Records excerpted from a collection:
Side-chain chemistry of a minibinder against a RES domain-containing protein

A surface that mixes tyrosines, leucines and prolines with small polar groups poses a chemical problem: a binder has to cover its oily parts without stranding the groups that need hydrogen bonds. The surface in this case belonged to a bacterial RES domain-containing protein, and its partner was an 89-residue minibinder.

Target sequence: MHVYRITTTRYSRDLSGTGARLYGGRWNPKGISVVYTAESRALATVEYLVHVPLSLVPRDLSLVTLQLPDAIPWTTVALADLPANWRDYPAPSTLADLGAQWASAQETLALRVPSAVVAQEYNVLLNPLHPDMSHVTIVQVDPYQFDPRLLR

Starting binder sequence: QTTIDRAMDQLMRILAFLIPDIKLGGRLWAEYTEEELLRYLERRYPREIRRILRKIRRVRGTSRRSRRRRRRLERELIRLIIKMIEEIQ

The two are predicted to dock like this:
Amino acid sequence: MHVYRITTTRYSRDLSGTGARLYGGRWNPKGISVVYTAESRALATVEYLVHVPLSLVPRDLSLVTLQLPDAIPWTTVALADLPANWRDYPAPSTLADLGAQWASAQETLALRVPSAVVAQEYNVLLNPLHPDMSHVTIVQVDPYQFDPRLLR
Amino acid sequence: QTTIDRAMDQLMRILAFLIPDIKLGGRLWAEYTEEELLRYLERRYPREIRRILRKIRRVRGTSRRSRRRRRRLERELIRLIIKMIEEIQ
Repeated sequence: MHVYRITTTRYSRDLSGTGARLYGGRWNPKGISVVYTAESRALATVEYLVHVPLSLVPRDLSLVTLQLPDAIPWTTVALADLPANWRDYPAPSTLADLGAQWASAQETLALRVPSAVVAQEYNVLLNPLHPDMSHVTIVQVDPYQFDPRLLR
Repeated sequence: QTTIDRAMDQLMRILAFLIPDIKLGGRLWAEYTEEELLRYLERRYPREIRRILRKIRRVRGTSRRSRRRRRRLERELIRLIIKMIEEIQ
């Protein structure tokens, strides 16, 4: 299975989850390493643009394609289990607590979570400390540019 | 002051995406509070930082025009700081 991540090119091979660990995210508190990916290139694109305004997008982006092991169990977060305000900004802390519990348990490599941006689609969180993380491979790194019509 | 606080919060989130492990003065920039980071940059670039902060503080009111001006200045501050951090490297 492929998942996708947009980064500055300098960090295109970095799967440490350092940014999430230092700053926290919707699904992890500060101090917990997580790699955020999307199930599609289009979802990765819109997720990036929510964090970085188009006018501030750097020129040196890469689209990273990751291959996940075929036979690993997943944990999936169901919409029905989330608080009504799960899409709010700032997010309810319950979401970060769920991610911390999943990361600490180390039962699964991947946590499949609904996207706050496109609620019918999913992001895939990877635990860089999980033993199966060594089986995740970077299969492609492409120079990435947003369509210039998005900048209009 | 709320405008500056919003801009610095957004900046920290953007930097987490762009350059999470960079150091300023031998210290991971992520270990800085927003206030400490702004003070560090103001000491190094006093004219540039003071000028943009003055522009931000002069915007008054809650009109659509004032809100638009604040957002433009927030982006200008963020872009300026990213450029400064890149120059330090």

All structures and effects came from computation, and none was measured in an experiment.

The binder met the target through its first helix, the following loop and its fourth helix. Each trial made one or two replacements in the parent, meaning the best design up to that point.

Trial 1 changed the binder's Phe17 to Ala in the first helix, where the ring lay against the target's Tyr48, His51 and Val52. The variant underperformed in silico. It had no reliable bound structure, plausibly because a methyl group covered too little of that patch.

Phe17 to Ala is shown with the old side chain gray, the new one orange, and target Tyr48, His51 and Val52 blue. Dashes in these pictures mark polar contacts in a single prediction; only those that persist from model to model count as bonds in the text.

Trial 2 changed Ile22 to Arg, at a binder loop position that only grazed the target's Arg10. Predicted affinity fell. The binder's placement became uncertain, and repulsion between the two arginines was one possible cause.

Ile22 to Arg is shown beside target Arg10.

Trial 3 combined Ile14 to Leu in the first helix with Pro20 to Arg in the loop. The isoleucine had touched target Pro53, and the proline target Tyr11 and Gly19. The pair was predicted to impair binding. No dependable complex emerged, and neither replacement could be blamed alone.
* * *
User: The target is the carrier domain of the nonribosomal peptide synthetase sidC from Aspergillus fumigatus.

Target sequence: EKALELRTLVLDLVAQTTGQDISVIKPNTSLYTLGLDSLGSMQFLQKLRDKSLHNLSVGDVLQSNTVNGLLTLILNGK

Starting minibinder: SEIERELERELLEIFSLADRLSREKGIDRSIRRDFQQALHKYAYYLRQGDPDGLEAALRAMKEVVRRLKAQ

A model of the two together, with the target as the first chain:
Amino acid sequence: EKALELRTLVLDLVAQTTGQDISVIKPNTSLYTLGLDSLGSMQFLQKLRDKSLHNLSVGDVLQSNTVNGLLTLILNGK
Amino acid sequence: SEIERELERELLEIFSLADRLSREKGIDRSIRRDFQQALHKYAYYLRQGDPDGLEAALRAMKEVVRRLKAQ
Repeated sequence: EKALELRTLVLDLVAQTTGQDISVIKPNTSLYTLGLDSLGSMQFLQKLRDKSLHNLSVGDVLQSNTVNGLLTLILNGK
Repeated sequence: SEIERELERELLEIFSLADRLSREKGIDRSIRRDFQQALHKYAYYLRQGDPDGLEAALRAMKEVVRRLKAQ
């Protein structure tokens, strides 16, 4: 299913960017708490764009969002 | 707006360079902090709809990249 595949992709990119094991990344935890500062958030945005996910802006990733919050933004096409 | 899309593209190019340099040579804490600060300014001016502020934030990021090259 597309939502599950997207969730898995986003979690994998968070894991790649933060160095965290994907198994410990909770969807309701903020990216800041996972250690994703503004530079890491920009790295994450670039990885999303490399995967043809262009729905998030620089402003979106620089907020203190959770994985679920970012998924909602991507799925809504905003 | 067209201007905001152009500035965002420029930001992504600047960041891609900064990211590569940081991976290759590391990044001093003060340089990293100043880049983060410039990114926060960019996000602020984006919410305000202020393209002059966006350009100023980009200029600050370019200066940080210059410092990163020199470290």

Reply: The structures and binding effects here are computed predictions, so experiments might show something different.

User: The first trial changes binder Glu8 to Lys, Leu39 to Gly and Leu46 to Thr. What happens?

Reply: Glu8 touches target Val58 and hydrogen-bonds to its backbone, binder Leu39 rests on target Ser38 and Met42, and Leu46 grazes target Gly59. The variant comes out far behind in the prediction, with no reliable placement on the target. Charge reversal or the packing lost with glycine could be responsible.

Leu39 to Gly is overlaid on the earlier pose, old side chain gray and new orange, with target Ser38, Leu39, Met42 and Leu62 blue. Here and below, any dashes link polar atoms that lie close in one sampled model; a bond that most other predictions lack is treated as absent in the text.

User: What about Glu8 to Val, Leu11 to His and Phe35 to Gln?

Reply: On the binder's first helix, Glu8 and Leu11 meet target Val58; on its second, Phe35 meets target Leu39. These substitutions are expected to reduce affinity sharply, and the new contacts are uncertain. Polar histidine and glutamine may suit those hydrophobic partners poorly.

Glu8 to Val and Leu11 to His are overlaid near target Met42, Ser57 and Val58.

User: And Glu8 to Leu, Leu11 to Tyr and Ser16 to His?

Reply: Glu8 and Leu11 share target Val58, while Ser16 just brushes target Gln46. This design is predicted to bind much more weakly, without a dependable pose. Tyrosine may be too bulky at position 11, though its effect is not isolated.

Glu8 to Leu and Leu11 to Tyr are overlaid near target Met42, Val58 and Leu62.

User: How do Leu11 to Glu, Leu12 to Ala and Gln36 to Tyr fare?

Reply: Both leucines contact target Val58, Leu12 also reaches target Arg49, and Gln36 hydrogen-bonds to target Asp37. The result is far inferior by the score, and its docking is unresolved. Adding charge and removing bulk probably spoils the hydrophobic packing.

What you will do
Retype only the stretch of lines above starting at the one with "Trial 1 changed" and stopping at the one with "Trial 3 combined", exactly as written, with both kept.

Solution below
Trial 1 changed the binder's Phe17 to Ala in the first helix, where the ring lay against the target's Tyr48, His51 and Val52. The variant underperformed in silico. It had no reliable bound structure, plausibly because a methyl group covered too little of that patch.

Phe17 to Ala is shown with the old side chain gray, the new one orange, and target Tyr48, His51 and Val52 blue. Dashes in these pictures mark polar contacts in a single prediction; only those that persist from model to model count as bonds in the text.

Trial 2 changed Ile22 to Arg, at a binder loop position that only grazed the target's Arg10. Predicted affinity fell. The binder's placement became uncertain, and repulsion between the two arginines was one possible cause.

Ile22 to Arg is shown beside target Arg10.

Trial 3 combined Ile14 to Leu in the first helix with Pro20 to Arg in the loop. The isoleucine had touched target Pro53, and the proline target Tyr11 and Gly19. The pair was predicted to impair binding. No dependable complex emerged, and neither replacement could be blamed alone.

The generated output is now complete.